Records from a data source
※

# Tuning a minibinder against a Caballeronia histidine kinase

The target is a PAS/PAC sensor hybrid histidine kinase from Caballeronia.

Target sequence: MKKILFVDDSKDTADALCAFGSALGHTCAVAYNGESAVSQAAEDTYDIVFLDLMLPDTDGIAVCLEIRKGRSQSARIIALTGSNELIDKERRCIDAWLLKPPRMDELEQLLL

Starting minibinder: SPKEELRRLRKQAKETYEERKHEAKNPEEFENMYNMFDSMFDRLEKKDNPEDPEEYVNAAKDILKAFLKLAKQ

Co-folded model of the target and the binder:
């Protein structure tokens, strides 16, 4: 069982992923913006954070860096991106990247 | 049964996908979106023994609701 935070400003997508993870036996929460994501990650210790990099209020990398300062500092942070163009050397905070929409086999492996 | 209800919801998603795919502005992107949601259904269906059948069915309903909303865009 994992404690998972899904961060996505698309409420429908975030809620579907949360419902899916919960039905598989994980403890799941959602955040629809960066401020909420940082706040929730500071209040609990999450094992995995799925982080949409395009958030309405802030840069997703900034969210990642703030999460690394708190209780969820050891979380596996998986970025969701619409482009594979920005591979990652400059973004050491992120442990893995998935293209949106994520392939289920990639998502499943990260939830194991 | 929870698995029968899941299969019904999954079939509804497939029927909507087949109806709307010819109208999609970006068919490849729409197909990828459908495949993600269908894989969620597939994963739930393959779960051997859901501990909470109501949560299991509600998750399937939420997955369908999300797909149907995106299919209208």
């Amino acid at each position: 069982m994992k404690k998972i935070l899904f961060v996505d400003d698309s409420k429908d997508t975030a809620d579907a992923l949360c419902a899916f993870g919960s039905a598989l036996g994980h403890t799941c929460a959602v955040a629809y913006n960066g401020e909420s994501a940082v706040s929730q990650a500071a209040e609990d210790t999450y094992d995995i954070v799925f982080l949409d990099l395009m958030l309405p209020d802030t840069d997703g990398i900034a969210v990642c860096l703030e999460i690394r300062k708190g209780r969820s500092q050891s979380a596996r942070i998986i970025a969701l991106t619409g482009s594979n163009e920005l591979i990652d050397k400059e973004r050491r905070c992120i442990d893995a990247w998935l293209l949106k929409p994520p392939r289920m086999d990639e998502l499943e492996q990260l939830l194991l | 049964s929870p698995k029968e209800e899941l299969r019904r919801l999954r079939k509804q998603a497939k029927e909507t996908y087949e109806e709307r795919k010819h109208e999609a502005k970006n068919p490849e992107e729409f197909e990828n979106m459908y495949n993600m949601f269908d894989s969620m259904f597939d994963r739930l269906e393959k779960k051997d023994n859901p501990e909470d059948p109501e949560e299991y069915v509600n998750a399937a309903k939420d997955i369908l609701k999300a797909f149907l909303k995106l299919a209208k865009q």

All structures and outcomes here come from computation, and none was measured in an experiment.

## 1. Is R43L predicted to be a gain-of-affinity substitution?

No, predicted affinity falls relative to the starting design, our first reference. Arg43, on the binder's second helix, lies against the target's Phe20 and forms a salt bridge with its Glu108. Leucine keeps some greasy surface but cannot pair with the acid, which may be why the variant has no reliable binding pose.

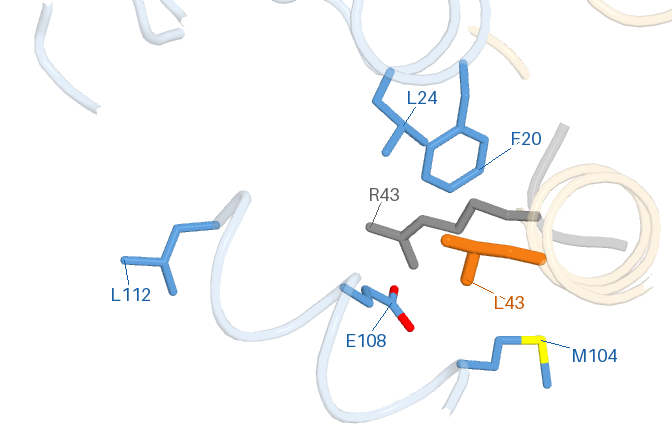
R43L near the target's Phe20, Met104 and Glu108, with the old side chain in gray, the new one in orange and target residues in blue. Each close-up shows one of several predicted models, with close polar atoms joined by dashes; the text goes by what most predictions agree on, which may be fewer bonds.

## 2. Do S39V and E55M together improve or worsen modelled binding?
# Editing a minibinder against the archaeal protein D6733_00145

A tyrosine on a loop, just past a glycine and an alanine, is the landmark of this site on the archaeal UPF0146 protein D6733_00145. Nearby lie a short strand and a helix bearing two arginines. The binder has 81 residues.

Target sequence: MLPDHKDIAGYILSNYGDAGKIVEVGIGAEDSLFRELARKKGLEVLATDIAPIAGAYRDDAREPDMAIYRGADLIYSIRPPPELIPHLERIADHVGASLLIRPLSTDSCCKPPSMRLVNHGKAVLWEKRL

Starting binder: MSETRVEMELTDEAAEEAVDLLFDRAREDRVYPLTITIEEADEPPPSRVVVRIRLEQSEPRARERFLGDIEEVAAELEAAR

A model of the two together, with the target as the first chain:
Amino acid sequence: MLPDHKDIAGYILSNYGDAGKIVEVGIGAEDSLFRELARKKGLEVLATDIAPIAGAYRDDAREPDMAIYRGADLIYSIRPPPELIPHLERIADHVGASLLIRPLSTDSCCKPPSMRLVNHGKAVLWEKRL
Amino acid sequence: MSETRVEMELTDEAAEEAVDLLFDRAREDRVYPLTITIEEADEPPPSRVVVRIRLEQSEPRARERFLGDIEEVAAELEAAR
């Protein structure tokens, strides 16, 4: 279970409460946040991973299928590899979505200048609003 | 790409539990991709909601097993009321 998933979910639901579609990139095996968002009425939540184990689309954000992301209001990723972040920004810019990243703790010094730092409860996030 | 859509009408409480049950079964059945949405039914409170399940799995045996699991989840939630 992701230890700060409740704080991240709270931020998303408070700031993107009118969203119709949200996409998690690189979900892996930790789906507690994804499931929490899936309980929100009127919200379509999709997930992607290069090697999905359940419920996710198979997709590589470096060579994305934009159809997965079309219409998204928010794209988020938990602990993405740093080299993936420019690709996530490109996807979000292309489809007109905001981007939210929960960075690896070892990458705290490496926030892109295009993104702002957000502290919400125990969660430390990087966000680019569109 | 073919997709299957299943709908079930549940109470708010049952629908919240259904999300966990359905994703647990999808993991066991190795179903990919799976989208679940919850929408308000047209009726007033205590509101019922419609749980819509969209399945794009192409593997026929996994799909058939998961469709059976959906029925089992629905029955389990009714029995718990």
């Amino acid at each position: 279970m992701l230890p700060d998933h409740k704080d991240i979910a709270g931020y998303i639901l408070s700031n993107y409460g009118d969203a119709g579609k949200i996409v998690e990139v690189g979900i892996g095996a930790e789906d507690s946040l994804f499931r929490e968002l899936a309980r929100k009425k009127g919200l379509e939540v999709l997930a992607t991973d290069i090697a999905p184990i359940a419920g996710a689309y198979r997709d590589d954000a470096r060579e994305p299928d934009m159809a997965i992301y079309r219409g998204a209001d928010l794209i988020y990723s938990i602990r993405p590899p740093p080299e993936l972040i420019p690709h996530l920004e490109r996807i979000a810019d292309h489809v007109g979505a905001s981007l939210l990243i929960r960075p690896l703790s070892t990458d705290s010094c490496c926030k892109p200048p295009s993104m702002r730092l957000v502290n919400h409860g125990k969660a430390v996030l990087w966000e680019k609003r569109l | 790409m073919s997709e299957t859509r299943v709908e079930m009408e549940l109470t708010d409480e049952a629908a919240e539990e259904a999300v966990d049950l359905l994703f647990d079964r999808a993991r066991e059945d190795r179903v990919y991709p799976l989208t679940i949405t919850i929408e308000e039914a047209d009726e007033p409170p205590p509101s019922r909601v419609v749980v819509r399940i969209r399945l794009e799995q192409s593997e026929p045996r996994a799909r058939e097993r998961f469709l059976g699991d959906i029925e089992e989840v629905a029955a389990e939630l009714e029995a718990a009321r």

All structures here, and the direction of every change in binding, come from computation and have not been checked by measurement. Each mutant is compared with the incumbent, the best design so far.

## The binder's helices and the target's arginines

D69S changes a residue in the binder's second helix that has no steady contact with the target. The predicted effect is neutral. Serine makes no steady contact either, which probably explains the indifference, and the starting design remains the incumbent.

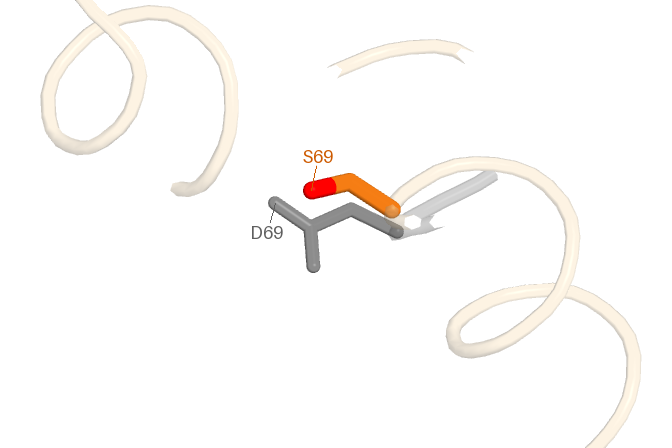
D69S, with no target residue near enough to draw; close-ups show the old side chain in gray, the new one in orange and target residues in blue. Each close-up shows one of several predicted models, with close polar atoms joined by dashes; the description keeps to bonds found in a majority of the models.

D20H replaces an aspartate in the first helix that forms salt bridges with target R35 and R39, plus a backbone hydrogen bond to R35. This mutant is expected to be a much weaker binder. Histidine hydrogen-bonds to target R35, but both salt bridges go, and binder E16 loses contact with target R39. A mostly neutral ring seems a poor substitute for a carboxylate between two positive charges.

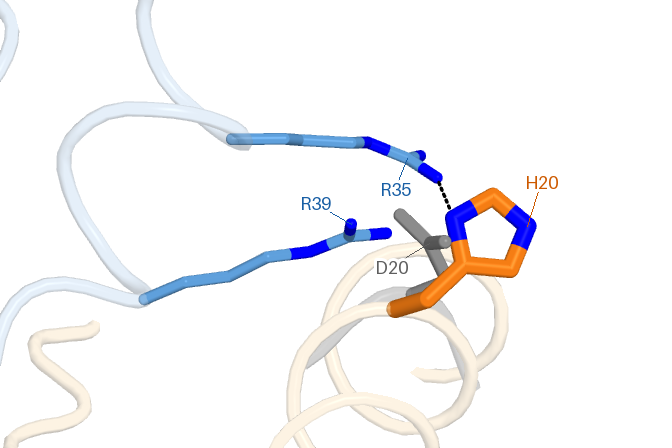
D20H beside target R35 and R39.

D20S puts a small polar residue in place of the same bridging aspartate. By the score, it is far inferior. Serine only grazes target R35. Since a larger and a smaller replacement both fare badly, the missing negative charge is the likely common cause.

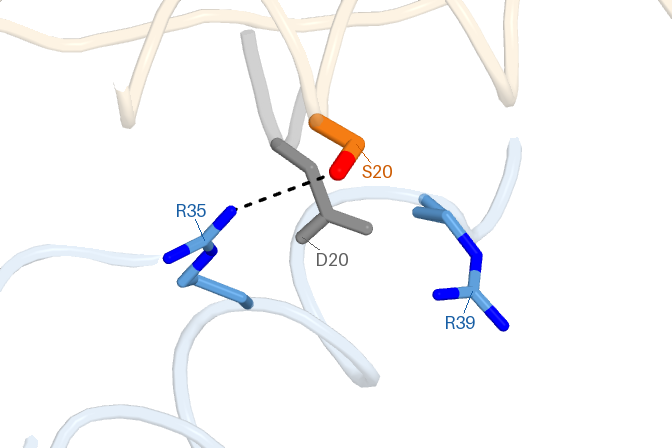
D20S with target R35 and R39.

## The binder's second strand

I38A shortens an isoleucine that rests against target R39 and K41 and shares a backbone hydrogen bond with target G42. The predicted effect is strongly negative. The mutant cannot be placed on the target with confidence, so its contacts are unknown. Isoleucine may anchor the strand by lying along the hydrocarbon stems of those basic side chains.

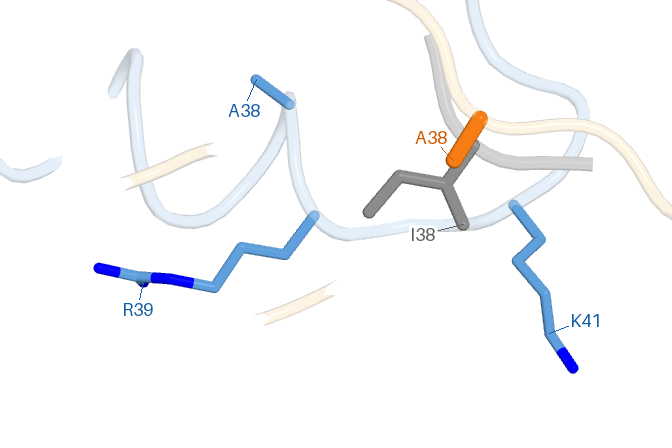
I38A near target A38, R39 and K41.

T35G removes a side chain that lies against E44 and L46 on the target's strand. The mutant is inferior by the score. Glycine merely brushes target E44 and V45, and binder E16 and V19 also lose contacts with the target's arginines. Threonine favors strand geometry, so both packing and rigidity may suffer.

※

- [Goal of the exercise] How many lines in the entries contain the string "minibinder"? Answer with the number only.

- [Exercise response] 3